Позовите Виктора Цоя. Эссе дочери Джоанны Стингрей Мэдисон — о музыке «Кино» и о лучшем друге своей матери
Эссе дочери Джоанны Стингрей Мэдисон — о музыке «Кино» и о лучшем друге своей матери
Мэдисон Стингрей — дочь певицы, популяризатора советского рока Джоанны Стингрей и барабанщика группы "Центр" Александра Васильева. Она выросла в Америке, но с детства была окружена советской рок-музыкой и историями о героях своей второй родины, которой она почти не знала. Повзрослев, Мэдисон стала осмыслять творчество группы "Кино", помогла маме издать мемуары "Стингрей в стране чудес" и даже написала и исполнила песню-трибьют Цою под названием Muse. По просьбе Esquire Мэдисон написала эссе о лидере "Кино" и о том, какое значение его песни имеют в 2020 году.
Ненастная пятничная ночь посреди гор — завывающий ветер, холодный дождь за оконным стеклом, в отдалении горят белым светом фары, — и с другого конца комнаты я слышу Виктора Цоя.
«Перемен, мы ждем перемен». Его голос звучит из маленькой колонки на моем компьютере, но заполняет собой всю комнату. Он заполняет комнату — не просто как песня и не как призрак, но как еще один человек.
Мы ждем перемен, каждый — почти в любой стране мира. Пока что 2020-й больше похож на кошмар, состоящий из лесных пожаров, вируса, протестов и насилия. Многие из нас чувствуют сейчас недовольство и разочарование, теряют свободы и собственный голос — и все это становится спусковым крючком для ружья, заново отлитого, и никто не может сказать, в чьих руках это ружье. Эти негативные эмоции расстраивают и ослепляют каждого, но уязвленное чувство собственного достоинства не просто злит людей. В глобальном масштабе волна возмущения, которая обрушивается сейчас на мир, вызывает странное и пугающее чувство, что многие из нас — одиноки.
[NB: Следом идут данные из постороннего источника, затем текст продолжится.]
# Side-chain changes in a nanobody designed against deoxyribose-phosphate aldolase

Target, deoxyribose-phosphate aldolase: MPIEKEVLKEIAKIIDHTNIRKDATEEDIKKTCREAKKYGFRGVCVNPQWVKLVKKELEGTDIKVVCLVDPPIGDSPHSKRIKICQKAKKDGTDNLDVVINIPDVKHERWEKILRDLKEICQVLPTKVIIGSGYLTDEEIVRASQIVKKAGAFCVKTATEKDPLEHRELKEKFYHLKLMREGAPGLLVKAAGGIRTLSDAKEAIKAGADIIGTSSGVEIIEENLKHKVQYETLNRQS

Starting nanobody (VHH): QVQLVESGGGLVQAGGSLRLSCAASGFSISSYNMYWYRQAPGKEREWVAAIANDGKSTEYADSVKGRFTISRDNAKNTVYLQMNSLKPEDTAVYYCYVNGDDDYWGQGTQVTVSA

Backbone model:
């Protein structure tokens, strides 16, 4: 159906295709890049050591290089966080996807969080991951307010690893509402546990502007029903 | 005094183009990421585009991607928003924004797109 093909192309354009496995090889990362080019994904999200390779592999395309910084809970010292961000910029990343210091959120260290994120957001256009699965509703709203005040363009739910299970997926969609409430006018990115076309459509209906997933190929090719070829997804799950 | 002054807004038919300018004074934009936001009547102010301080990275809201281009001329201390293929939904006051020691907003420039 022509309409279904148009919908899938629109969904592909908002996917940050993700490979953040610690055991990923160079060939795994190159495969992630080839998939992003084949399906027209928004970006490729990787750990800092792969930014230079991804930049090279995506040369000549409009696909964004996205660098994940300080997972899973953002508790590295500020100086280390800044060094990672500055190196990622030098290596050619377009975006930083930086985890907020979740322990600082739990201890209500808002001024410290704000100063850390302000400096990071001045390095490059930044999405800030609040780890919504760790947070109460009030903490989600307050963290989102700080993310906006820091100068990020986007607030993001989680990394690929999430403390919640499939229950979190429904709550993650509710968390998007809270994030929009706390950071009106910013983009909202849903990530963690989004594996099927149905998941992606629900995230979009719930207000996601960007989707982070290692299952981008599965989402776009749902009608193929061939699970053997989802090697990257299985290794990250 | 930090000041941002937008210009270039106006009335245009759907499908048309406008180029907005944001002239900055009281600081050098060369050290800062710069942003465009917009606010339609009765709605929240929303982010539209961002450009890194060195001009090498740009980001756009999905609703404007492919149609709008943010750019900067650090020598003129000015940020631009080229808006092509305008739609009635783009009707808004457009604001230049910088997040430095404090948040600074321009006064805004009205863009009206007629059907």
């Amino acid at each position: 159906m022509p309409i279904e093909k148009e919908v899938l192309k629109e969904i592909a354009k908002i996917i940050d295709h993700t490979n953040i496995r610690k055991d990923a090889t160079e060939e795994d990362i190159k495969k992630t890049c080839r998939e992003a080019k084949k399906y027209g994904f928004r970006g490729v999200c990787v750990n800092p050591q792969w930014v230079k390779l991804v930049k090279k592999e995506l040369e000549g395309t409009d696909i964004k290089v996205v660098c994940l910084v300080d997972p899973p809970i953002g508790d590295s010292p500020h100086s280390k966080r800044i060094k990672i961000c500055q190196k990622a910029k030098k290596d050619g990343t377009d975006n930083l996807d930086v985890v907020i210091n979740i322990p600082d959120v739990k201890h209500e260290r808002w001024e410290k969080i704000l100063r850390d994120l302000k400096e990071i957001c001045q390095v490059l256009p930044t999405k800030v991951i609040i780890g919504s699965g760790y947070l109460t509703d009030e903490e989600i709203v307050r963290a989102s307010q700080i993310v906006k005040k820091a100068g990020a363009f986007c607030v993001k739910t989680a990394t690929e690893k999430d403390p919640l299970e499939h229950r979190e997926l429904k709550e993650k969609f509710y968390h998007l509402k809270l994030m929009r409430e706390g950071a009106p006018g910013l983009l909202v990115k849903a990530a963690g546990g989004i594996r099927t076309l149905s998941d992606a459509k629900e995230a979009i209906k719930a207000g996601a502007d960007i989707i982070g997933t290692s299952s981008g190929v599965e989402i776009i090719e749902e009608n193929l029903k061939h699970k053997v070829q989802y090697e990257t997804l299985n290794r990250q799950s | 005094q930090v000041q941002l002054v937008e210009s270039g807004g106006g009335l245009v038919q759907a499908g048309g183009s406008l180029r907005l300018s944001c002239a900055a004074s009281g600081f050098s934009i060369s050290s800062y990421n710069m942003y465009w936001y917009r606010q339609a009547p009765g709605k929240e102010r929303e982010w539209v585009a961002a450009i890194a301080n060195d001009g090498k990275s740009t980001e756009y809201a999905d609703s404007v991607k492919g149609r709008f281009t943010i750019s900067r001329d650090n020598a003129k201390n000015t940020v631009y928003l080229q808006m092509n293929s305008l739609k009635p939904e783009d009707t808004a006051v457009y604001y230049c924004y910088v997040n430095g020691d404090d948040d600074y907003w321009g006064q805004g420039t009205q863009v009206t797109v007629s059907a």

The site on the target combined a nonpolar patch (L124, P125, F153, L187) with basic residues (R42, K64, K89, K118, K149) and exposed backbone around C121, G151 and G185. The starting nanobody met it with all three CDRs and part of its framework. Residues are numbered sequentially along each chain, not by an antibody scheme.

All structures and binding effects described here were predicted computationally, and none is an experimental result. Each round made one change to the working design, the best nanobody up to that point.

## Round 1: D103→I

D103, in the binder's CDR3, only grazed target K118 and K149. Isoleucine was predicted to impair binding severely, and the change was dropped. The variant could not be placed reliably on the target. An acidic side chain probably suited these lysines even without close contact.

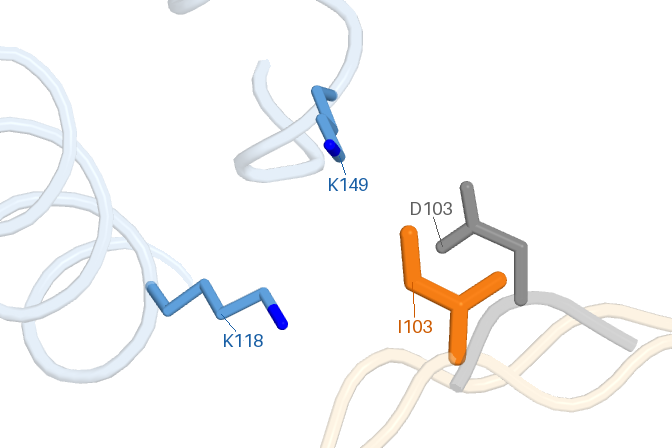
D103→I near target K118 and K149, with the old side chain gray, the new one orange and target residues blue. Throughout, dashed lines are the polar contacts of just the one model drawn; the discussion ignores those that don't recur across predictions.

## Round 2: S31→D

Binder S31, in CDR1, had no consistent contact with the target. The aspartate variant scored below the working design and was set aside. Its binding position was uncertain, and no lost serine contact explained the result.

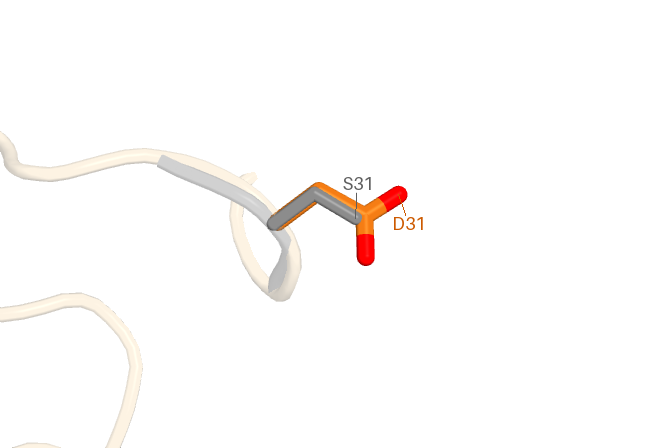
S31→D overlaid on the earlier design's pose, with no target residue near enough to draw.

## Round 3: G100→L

Позовите Виктора Цоя. Не важно, где я нахожусь, я могу поставить одну из его песен и не буду чувствовать себя одинокой. Как будто не просто кто-то есть рядом, но как будто есть кто-то, кто понимает меня. Есть феномен, когда люди чувствуют себя непосредственно связанными со знаменитостями — мы впускаем их в свои дома, в свою жизнь через радио или телевидение, мы соотносим себя с историями, которые они рассказывают. Но в Викторе Цое есть кое-что еще более необычное. Я не только чувствую, что у меня есть с ним связь, но как будто у него каким-то космическим образом есть связь со мной.